Secret Honor draws from a play by Donald Freed and Arnold M. Stone. Richard Nixon (Philip Baker Hall) locks himself in a private study with liquor, a handgun and a tape recorder. He fulminates against his enemies, defends his conduct as President, lashes out at enemies real and imagined. Riddled with guilt and self-loathing, Nixon even contemplates suicide - or is a political comeback more palatable?
Altman and the playwrights have clearly done their research: Honor inundates us with Nixonian arcana. We hear at great, albeit disjointed length about Nixon's troubled childhood in Whittier, his stern father and smothering mother, his thoughts about marriage and the media and Checkers and Henry Kissinger. No stone of Nixon's life, career or thought process remains unturned. If this were a term paper we'd give Altman a passing grade, but Secret Honor purports to be entertainment.

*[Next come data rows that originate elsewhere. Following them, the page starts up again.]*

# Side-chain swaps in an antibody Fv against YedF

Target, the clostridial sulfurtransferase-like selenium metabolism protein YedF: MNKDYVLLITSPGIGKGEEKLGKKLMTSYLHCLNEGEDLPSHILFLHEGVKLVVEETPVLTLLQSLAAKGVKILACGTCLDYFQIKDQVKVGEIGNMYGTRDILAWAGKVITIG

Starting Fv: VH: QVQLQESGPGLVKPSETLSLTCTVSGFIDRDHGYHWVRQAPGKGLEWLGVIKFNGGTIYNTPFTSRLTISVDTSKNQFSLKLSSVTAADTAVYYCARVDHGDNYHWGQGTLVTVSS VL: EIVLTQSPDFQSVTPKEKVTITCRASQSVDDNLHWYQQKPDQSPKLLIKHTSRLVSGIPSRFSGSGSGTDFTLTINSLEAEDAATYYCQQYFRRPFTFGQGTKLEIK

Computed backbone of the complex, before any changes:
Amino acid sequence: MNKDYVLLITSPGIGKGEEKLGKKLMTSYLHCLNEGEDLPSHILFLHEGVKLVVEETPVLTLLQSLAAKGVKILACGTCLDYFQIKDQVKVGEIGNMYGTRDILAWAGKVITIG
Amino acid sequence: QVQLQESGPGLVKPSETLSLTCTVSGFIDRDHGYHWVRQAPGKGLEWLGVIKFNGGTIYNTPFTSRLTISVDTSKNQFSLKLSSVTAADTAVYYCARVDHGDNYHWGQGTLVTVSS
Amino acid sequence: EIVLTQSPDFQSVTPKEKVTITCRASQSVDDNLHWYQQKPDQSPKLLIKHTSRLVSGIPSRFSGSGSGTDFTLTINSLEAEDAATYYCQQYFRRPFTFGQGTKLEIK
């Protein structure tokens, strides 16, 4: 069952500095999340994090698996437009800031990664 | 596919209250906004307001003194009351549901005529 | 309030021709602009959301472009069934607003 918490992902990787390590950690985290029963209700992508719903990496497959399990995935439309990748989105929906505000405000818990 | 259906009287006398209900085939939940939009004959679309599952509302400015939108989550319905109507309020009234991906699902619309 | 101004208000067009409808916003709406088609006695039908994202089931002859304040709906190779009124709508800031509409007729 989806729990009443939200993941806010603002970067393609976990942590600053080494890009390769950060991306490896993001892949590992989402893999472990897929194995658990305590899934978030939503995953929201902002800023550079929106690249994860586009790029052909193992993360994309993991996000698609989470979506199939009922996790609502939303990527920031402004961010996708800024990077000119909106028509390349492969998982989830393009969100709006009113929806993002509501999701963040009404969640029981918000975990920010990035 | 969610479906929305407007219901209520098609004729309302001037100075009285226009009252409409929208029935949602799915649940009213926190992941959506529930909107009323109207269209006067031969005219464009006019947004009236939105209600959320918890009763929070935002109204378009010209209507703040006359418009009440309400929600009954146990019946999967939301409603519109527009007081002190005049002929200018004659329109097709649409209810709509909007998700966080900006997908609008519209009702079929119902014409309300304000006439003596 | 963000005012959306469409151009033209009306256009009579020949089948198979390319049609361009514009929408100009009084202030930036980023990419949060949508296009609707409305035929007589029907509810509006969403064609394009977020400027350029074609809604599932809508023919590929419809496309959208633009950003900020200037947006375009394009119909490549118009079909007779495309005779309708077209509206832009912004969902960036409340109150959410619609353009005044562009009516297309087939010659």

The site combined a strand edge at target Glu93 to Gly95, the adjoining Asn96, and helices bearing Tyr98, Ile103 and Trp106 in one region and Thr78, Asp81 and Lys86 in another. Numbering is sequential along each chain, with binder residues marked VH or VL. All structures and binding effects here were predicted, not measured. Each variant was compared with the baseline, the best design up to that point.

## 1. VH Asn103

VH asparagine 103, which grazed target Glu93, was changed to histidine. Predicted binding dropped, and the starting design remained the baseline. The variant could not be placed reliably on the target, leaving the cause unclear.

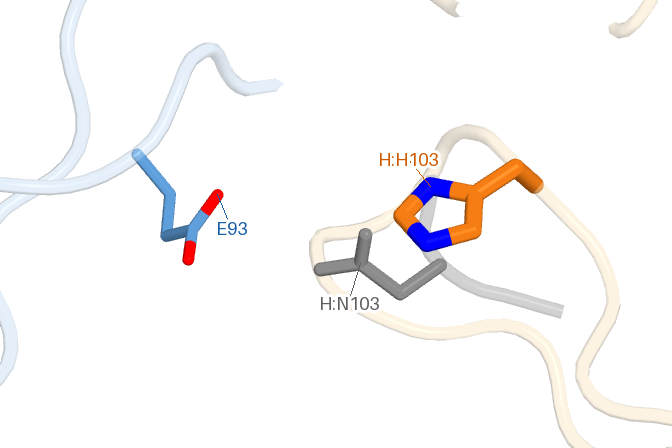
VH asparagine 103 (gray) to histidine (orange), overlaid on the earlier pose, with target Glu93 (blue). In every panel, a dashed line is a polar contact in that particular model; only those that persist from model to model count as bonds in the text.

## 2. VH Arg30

What is Altman on about, exactly? At best, Secret Honor reduces Nixon - one of the 20th Century's most complex, fascinating figures - to a lunatic sideshow. He raves, he swears, bellows and pleads - he barks like a dog, for God's sake. When not cussing and screaming, he fumbles with a tape recorder, watches surveillance monitors like a Bond villain and waves a pistol around. His fulminations grow utterly exhausting after 15 minutes - and there's 75 more to go.
Philip Baker Hall plays Nixon so gratingly over-the-top, all bellowing rage and theatrical stares, that it's impossible to empathize even in his more vulnerable moments. Certainly he doesn't capture the Nixon of the Watergate tapes, more of a collected sociopath than raving lunatic. The real Dick Nixon mixed ruthless ambition and destructive neurosis with flashes of brilliance. This Nixon is so schizo he couldn't drool into a cup. Honor doesn't even build to a crescendo because it starts at 11 and stays there.
Secret Honor opens with a title claiming that the film marks "an attempt to understand" Nixon. About the only "understanding" I gleaned from it as that Americans twice elected a nutjob to the White House. Ultimately Honor resembles its protagonist: puffed full of hot air, bursting with incoherent rage, and finally intolerable.